Collective Intentionality

Collective Intentionality

Collective intentionality is the power of minds to be jointly directed at objects, matters of fact, states of affairs, goals, or values. Collective intentionality comes in a variety of modes, including shared intention, joint attention, shared belief, collective acceptance, and collective emotion. Collective intentional attitudes permeate our everyday lives, for instance when two or more agents look after or raise a child, campaign for a political party, or cheer for a sports team.

The study of collective intentionality is the study of intentionality in the social context.  What is distinctive about the study of collective intentionality within the broader study of social interactions and structures is its focus on the conceptual and psychological features of joint or shared actions and attitudes, that is, actions and attitudes of (or apparent attributions of such to) groups or collectives, their relations to individual actions and attitudes, and their implications for the nature of social groups and their functioning.

In the 20th century, the likes of Wilfrid Sellars and Anthony Quinton noted the existence of “We-Intentions” amid broader discussion of the concept of intentionality, and thus laid the groundwork for the focused philosophical analysis of collective intentionality that began in the late 1980s.

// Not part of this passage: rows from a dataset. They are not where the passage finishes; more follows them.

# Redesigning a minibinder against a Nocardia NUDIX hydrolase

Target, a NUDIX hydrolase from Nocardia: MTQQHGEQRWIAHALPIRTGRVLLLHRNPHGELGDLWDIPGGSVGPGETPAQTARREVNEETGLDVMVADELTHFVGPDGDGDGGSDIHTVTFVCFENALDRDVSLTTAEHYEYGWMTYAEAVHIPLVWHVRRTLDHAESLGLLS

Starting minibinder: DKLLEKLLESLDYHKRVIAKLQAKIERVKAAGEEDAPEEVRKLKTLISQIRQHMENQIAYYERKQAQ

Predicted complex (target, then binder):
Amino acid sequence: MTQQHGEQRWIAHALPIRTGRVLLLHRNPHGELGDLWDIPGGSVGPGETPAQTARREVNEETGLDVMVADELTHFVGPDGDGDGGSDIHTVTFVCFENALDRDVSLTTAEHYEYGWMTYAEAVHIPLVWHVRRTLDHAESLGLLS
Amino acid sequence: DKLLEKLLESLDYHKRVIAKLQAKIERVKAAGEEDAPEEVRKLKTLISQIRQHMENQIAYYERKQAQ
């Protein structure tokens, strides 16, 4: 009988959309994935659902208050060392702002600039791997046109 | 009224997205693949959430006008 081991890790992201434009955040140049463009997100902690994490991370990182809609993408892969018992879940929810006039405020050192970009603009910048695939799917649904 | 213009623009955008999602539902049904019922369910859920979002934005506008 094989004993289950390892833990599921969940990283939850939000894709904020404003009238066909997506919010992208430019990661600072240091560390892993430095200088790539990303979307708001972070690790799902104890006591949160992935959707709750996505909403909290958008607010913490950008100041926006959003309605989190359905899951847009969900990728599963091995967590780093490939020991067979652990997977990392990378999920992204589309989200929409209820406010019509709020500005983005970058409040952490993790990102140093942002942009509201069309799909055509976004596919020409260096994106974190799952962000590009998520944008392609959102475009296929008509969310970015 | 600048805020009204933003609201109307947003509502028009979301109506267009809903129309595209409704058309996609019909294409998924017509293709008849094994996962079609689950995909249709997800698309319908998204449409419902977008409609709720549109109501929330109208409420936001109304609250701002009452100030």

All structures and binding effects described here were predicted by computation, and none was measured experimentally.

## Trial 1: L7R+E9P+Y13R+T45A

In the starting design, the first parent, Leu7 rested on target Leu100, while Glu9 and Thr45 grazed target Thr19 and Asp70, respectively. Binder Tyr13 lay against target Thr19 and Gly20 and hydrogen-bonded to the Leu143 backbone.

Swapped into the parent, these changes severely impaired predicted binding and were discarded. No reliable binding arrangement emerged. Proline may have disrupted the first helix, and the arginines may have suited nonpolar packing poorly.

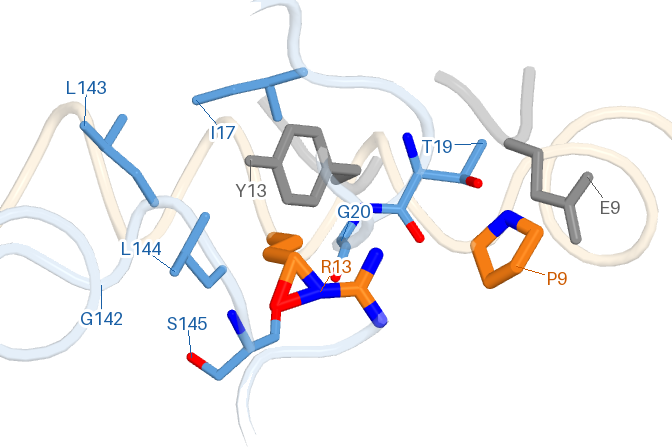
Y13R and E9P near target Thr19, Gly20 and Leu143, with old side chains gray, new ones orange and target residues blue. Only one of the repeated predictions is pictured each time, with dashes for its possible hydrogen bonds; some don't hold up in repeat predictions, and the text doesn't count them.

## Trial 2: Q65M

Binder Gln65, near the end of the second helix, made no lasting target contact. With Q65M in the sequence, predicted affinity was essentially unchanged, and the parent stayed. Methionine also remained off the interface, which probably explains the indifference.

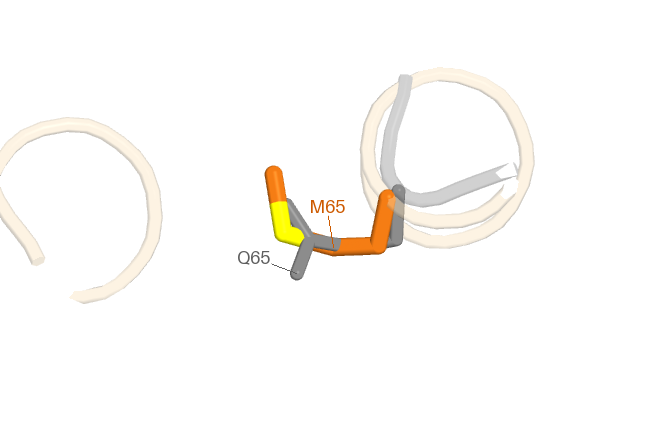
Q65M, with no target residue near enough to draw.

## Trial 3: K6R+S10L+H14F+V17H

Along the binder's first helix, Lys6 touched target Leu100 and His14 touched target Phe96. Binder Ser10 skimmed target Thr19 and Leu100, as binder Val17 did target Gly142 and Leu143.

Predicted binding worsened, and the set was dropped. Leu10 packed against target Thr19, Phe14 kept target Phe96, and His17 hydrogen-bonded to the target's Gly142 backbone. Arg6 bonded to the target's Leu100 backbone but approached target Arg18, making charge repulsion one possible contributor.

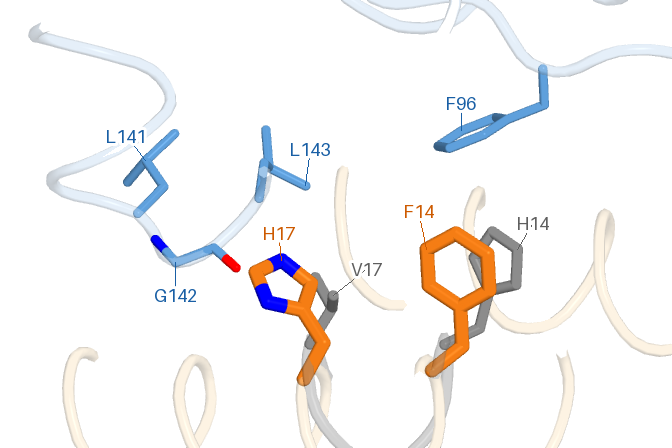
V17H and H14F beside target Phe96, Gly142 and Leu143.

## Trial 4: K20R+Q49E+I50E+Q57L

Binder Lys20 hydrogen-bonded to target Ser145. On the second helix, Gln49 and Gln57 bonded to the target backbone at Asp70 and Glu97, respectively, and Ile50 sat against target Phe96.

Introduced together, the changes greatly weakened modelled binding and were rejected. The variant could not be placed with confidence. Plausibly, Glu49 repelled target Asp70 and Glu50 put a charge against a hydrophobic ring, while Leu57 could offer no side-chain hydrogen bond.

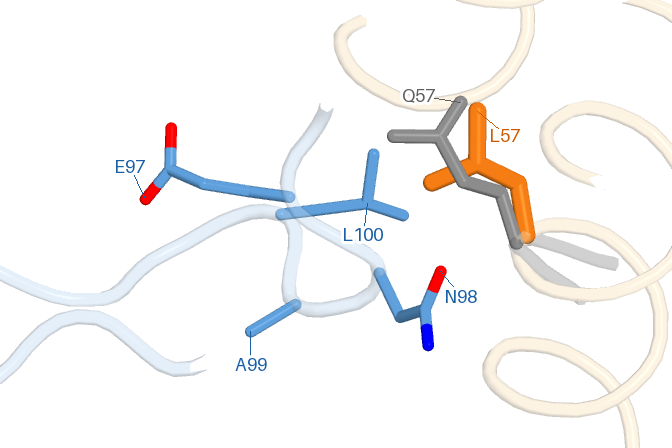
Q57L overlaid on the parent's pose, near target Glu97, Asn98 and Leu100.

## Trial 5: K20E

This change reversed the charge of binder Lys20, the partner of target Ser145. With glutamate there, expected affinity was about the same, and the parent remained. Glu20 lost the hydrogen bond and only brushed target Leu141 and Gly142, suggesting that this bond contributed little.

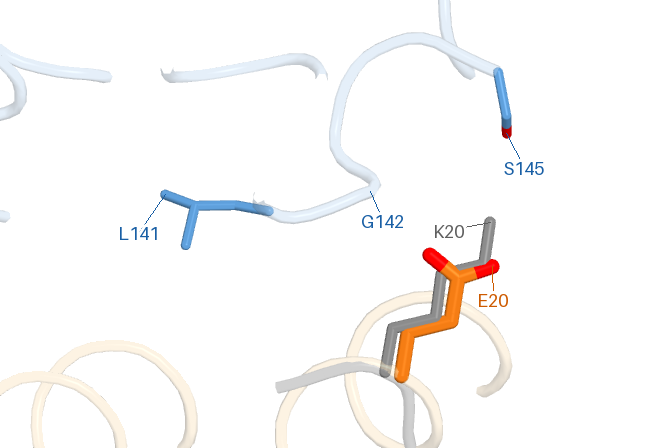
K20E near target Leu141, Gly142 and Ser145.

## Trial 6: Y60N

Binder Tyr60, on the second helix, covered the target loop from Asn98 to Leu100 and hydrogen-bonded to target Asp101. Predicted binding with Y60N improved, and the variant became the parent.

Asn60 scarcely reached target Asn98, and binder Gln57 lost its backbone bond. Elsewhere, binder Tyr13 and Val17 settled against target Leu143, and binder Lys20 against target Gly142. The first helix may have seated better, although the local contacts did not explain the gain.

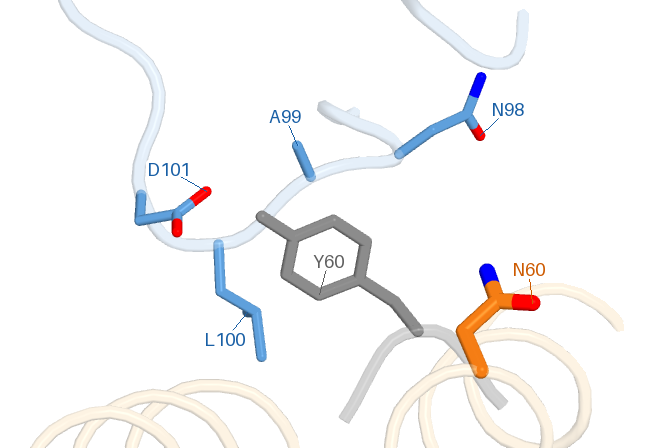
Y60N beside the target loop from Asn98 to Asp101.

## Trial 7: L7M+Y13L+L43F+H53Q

Collective acceptance is a central presupposition for the creation of a language, and of a whole world of symbols, institutions, and social status. Shared evaluative attitudes provide us with a conception of the common good. In virtue of this, we can reason from the perspective of our groups, and conceive of ourselves in terms of our social identities and social roles. This again enables us to constitute group agents such as business enterprises, universities, or political parties.

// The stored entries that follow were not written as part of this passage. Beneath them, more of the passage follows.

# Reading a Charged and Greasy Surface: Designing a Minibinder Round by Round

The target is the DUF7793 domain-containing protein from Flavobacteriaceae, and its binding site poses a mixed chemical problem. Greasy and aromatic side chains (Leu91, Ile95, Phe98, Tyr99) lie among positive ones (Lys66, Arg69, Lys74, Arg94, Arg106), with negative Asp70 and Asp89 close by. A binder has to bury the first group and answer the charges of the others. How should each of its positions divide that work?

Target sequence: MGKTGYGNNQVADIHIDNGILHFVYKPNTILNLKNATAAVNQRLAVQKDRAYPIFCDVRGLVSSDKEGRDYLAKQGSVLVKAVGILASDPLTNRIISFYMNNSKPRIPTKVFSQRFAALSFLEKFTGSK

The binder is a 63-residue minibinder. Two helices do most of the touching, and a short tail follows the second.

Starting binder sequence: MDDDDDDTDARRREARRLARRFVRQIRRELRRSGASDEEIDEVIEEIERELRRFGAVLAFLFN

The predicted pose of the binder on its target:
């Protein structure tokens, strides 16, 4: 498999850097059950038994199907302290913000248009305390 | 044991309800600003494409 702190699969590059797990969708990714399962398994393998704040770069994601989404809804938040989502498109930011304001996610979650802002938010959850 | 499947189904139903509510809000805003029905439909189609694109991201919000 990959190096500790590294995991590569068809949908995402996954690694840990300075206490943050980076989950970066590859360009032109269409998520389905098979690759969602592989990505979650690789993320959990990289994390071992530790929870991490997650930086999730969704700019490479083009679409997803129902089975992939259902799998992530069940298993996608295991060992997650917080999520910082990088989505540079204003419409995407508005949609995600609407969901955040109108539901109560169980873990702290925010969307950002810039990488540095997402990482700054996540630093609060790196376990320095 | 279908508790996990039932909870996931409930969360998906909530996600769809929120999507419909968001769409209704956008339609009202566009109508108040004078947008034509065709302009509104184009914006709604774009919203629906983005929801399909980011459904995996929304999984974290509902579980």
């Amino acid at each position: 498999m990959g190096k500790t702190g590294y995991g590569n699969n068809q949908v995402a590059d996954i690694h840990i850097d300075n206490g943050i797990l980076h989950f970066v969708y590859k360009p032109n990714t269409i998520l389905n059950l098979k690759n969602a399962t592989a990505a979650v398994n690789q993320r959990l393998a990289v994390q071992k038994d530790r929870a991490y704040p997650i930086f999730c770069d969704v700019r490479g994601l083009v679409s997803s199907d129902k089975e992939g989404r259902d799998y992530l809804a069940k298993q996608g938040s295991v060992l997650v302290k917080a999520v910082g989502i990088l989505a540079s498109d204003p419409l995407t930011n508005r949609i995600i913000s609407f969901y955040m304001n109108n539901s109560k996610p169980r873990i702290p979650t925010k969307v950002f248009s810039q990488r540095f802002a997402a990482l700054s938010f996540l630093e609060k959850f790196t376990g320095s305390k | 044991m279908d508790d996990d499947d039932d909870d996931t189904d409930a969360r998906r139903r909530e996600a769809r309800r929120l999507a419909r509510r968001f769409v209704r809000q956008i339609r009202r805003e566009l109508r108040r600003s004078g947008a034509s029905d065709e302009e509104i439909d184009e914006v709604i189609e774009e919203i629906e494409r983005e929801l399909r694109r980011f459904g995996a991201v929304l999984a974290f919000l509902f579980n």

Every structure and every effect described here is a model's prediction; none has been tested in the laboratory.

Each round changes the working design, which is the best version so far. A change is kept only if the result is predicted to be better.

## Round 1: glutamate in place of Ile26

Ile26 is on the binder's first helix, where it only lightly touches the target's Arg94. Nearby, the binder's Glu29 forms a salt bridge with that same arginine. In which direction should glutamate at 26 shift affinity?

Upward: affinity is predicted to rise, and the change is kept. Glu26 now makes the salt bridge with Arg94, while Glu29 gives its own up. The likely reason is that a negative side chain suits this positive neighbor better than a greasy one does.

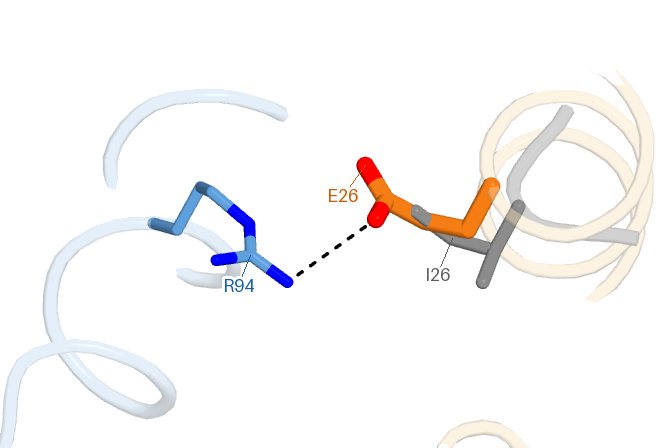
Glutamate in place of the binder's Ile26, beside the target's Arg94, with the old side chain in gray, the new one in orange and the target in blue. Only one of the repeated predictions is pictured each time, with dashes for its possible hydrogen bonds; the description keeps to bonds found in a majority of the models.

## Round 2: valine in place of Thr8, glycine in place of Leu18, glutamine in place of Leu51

The main philosophical challenge connected with the analysis of collective intentionality is in the tension within the expression “individuals as a group”. It can be spelled out as a contradiction between the following two widely accepted claims (the Central Problem):

  • Collective intentionality is no simple summation, aggregate, or distributive pattern of individual intentionality (the Irreducibility Claim);
  • Collective intentionality is had by the participating individuals, and all the intentionality an individual has is his or her own (the Individual Ownership Claim).

Contemporary philosophical discussion of collective intentionality was initiated by Raimo Tuomela and Kaarlo Miller’s “We-Intentions”. In this paper, Tuomela and Miller assert three conditions necessary for a collective intention, highlighting the importance of beliefs among the agents of the group. After citing examples that are commonly accepted as requiring more than one member to participate (carrying a table upstairs, playing tennis, toasting to a friend, conversing, etc.), they state their criteria:

A member (A) of a collective (G) we-intends to do a group action (X) if and only if:

  1. (A) intends to do his or her part of X
  2. (A) believes that accomplishing X is possible and that all members of G intend to do their part towards accomplishing X
  3. (A) believes that all the members of G also believe that accomplishing X is possible.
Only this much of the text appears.